心力衰竭中的代谢重塑导致功能失调的脂质转运和脂肪毒性。酰基辅酶 A 合成酶-1(ACSL1)通过辅酶 A(CoA)促进长链脂肪酸(LCFA)的摄取和激活,介导 LCFA 的命运。作者测试了心脏 ACSL1 过表达是否有助于在横主动脉缩窄(TAC)的病理应激下促进 LCFA 氧化并减少脂肪毒性。
在心脏限制 ACSL1 过表达(MHC-ACSL1)的小鼠中进行 TAC 或假手术,然后进行 14 周的连续体内超声心动图检查。在肥厚的失代偿阶段,用 C 长链脂肪酸在动态模式 C 磁共振下对分离的心脏进行灌注,然后进行体外磁共振和质谱分析,以评估心肌内脂质转运。平行地,在左心室装置植入前后测量心力衰竭患者组织中的酰基辅酶 A,并与匹配的对照进行比较。

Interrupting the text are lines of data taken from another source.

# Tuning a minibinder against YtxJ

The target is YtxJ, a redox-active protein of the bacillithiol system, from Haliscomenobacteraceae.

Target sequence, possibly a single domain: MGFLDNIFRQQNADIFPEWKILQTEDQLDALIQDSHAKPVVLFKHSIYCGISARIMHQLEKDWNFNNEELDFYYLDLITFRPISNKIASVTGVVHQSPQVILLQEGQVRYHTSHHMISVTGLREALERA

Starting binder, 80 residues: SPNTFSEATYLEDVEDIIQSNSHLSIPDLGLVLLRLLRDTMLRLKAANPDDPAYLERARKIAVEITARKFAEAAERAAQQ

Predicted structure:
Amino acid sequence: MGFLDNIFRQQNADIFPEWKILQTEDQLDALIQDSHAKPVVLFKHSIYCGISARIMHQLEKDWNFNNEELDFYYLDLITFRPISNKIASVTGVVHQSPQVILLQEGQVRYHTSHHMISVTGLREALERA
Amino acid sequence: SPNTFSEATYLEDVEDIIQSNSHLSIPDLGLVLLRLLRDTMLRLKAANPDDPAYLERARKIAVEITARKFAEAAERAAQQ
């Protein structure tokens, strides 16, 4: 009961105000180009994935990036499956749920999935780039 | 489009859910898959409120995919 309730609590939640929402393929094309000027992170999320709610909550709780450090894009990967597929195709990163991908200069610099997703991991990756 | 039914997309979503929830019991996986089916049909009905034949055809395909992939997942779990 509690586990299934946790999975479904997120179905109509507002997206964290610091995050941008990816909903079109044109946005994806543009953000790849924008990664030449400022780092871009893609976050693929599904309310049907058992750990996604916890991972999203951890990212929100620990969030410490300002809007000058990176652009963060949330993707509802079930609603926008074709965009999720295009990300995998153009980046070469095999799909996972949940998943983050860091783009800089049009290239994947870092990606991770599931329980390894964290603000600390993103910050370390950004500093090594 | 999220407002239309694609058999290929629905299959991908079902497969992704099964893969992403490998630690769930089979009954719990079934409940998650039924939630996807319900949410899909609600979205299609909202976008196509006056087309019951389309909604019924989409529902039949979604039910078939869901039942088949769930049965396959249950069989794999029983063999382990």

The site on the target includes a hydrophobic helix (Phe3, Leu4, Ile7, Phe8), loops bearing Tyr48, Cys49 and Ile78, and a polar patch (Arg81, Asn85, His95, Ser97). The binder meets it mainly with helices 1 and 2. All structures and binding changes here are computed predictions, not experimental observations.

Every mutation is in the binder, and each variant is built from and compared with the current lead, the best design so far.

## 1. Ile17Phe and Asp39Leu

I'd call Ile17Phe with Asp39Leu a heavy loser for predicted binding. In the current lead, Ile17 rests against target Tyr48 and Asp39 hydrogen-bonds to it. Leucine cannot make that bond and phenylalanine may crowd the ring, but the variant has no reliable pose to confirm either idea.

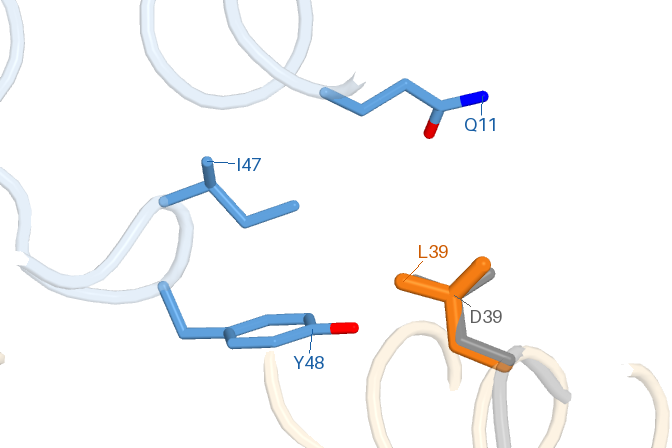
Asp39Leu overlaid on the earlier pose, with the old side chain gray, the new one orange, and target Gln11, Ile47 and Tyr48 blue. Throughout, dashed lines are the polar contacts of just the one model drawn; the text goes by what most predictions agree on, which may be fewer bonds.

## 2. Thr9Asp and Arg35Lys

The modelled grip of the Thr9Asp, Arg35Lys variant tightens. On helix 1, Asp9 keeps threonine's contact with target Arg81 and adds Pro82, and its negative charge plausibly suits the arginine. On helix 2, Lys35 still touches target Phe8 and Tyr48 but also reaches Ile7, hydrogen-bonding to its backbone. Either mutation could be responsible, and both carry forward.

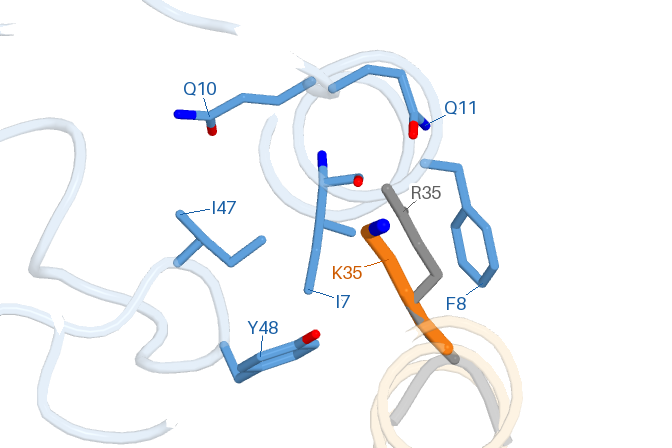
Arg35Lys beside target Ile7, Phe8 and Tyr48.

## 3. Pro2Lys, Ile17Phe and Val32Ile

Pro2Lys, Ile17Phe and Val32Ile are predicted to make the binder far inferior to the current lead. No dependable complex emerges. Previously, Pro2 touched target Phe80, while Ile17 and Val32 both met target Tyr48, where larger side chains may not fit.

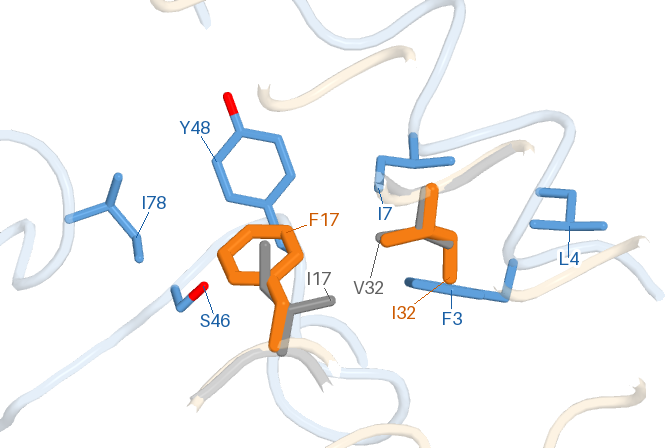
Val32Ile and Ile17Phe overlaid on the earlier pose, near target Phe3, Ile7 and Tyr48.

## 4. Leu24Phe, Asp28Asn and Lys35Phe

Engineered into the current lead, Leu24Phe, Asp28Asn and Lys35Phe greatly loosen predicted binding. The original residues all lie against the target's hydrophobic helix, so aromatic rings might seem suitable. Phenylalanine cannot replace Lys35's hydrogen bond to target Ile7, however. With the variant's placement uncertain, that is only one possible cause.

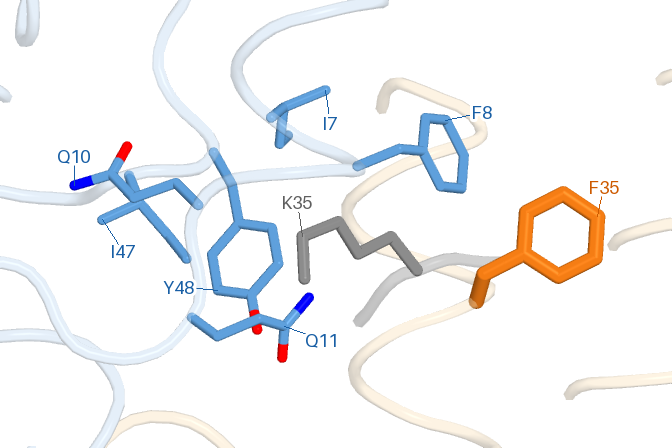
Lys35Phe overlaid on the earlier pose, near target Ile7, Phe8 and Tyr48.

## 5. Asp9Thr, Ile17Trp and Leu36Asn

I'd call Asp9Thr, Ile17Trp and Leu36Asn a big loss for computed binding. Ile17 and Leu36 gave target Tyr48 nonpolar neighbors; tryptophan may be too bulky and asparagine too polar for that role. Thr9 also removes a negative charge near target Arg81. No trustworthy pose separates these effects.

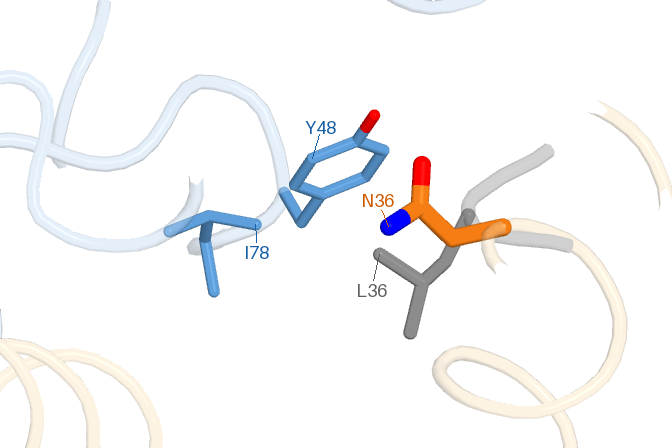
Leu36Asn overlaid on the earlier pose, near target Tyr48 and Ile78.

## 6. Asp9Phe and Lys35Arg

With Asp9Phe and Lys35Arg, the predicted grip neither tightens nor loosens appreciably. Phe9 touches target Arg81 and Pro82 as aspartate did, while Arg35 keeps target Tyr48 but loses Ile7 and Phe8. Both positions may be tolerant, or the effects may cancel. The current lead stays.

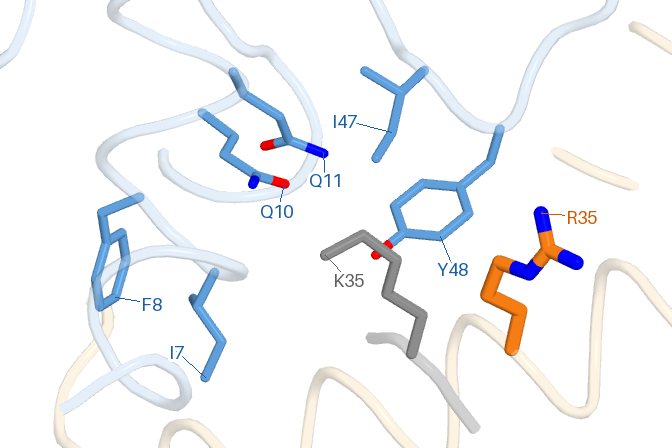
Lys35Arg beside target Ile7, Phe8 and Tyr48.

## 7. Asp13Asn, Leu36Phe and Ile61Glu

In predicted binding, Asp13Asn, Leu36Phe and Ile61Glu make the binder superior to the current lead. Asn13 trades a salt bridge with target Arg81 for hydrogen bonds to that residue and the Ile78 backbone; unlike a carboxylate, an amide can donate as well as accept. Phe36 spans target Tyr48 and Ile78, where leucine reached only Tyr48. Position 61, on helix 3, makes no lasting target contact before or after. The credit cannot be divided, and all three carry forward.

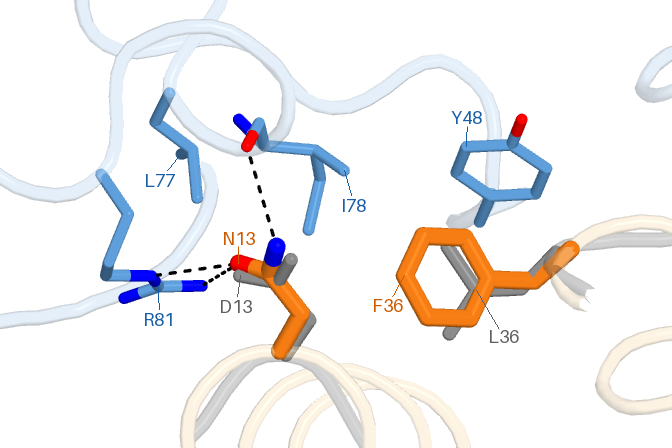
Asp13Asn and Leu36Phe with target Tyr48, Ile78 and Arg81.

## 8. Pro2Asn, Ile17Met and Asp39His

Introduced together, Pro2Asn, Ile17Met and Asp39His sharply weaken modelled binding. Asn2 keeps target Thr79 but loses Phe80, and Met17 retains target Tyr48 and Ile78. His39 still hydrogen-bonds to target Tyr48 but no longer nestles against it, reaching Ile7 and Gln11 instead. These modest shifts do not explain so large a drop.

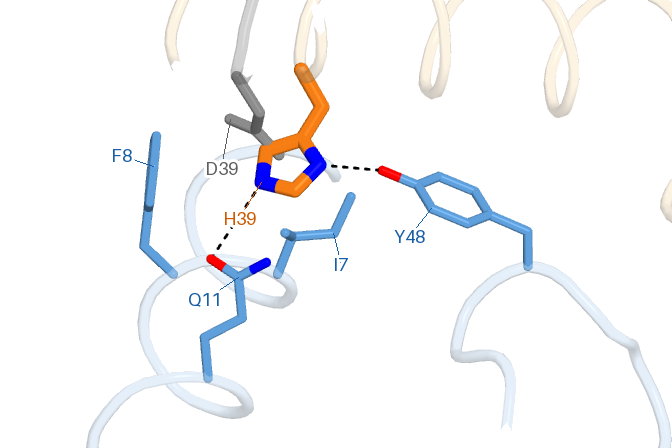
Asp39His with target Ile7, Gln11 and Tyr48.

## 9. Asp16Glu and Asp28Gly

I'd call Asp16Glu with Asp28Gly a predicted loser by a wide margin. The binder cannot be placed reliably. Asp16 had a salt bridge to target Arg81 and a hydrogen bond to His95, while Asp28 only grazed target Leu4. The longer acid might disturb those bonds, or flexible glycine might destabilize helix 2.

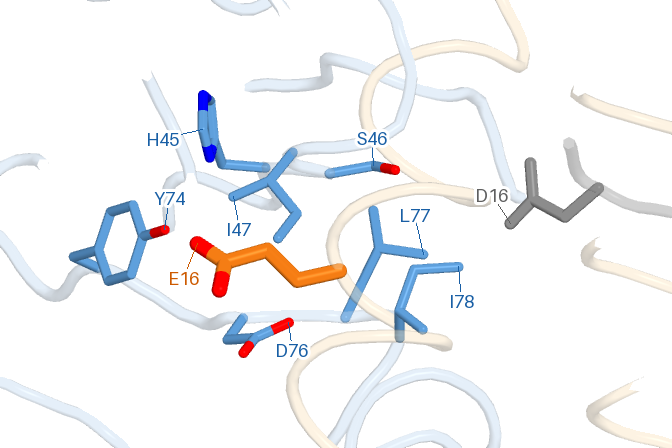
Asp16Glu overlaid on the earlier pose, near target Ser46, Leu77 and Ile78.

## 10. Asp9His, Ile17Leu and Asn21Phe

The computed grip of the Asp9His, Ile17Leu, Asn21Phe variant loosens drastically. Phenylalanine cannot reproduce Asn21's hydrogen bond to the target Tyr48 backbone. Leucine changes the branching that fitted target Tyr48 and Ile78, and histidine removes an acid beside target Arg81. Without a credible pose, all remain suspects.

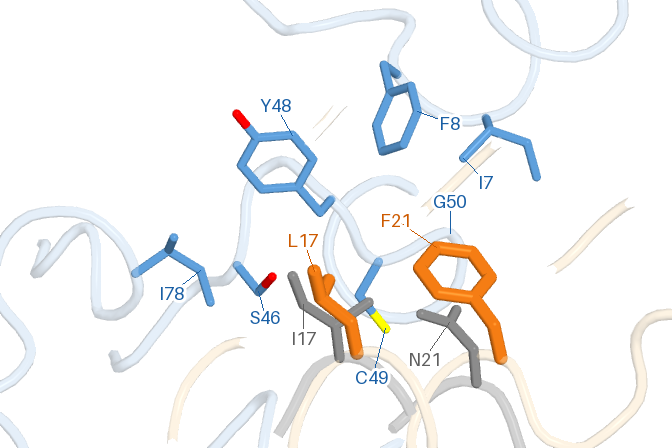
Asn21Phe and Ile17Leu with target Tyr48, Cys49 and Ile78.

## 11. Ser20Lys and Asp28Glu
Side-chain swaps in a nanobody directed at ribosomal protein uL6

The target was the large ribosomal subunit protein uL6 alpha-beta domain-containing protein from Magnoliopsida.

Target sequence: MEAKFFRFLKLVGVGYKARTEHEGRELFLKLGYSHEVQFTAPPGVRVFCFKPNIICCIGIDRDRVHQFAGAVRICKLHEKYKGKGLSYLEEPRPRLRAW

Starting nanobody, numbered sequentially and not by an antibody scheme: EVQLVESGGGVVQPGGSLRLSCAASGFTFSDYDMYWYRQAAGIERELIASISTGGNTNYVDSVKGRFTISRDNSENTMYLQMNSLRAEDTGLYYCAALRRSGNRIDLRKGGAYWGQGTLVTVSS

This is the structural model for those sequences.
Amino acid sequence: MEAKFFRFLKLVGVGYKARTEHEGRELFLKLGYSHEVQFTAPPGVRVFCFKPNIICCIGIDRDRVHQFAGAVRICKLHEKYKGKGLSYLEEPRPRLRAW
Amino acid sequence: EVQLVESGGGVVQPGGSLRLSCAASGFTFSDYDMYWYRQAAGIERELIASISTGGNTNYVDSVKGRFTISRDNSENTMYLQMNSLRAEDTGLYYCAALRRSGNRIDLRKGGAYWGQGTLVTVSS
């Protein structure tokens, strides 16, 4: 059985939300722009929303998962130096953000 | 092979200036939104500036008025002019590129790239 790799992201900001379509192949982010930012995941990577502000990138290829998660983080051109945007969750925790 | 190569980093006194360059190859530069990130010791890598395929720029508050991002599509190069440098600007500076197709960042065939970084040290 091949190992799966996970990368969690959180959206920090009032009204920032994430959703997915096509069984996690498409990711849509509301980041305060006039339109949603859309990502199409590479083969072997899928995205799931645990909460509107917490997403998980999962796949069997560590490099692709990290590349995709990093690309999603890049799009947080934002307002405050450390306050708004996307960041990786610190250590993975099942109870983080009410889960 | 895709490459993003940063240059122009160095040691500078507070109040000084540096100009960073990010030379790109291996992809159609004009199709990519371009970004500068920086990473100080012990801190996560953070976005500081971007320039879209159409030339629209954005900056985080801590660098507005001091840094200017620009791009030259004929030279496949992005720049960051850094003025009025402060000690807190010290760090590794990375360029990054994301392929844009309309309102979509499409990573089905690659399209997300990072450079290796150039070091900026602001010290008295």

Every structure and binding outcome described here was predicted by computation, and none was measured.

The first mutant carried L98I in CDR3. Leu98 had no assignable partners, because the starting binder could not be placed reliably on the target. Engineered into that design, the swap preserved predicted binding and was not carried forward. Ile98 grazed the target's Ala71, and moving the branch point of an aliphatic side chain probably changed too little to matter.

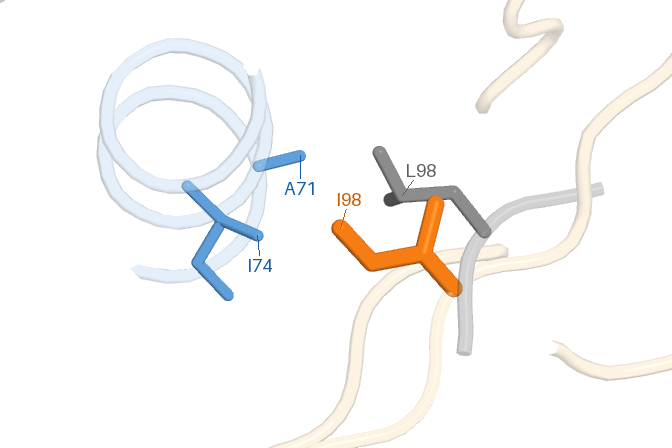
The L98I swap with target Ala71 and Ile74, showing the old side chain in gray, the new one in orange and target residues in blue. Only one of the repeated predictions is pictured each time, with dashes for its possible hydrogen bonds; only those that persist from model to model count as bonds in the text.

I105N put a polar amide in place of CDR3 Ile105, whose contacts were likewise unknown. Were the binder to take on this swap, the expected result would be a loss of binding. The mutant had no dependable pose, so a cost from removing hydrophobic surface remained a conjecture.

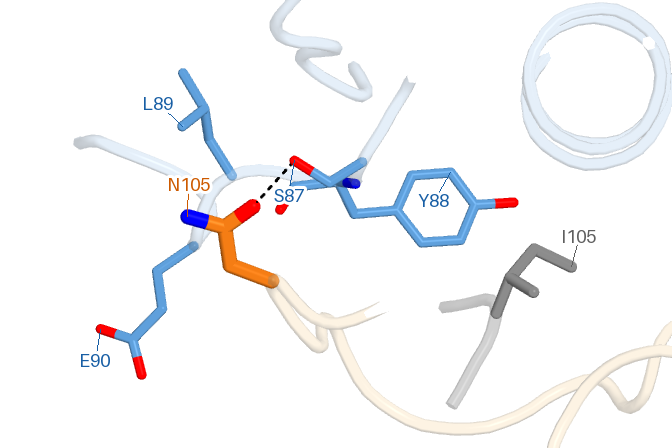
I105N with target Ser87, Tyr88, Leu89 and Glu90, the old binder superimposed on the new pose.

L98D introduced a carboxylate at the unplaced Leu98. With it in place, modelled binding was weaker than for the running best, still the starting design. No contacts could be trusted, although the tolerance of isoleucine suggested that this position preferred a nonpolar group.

与非转基因心脏相比,TAC 诱导的心脏肥大和功能障碍在 MHC-ACSL1 心脏中得到缓解。在 14 周时,TAC 使非转基因小鼠的心脏重量与胫骨长度的比值增加了 46%,但在 MHC-ACSL1 小鼠中仅增加了 26%,而 ACSL1 小鼠保留了更高的射血分数(ACSL1 TAC:65.8±7.5%;非转基因 TAC:45.9±7.3%)和舒张 E/E'的改善。功能改善是由 ACSL1 对心脏 LCFA 转运的改变介导的。ACSL1 加速了 LCFA 的摄取,防止 TAC 后 C16 酰基辅酶 A 的损失。长链酰基辅酶 A在人类衰竭的心肌中也同样减少,并通过机械卸载恢复到对照水平。ACSL1 将 LCFA 转运到神经酰胺中,但没有使 TAC 中减少的甘油三酯储存正常化。ACSL1 可防止新合成的心脏毒性 C16-和 C24-和 C24:1 神经酰胺的合成,并在 TAC 后增加潜在的心脏保护 C20-和 C22-神经酰胺。ACSL1 在基线时激活 AMP 激活的蛋白激酶,但在 TAC 期间,防止了肥厚心脏中 LCFA 氧化的减少,并使能量状态(磷酸肌酸:ATP)正常化,从而激活 AMP 激活的蛋白激酶。
这是首次在人类和小鼠衰竭的心脏中发现减少的酰基辅酶 A 的证明,并提出了通过激活 ACSL1 和机械卸载来恢复长链酰基辅酶 A,从而维持线粒体氧化能量代谢的可能机制。通过将 LCFA 转运到神经酰胺,以及恢复酰基辅酶 A,ACSL1 减轻了心脏脂肪毒性,从而延缓了进行性心脏重塑和衰竭。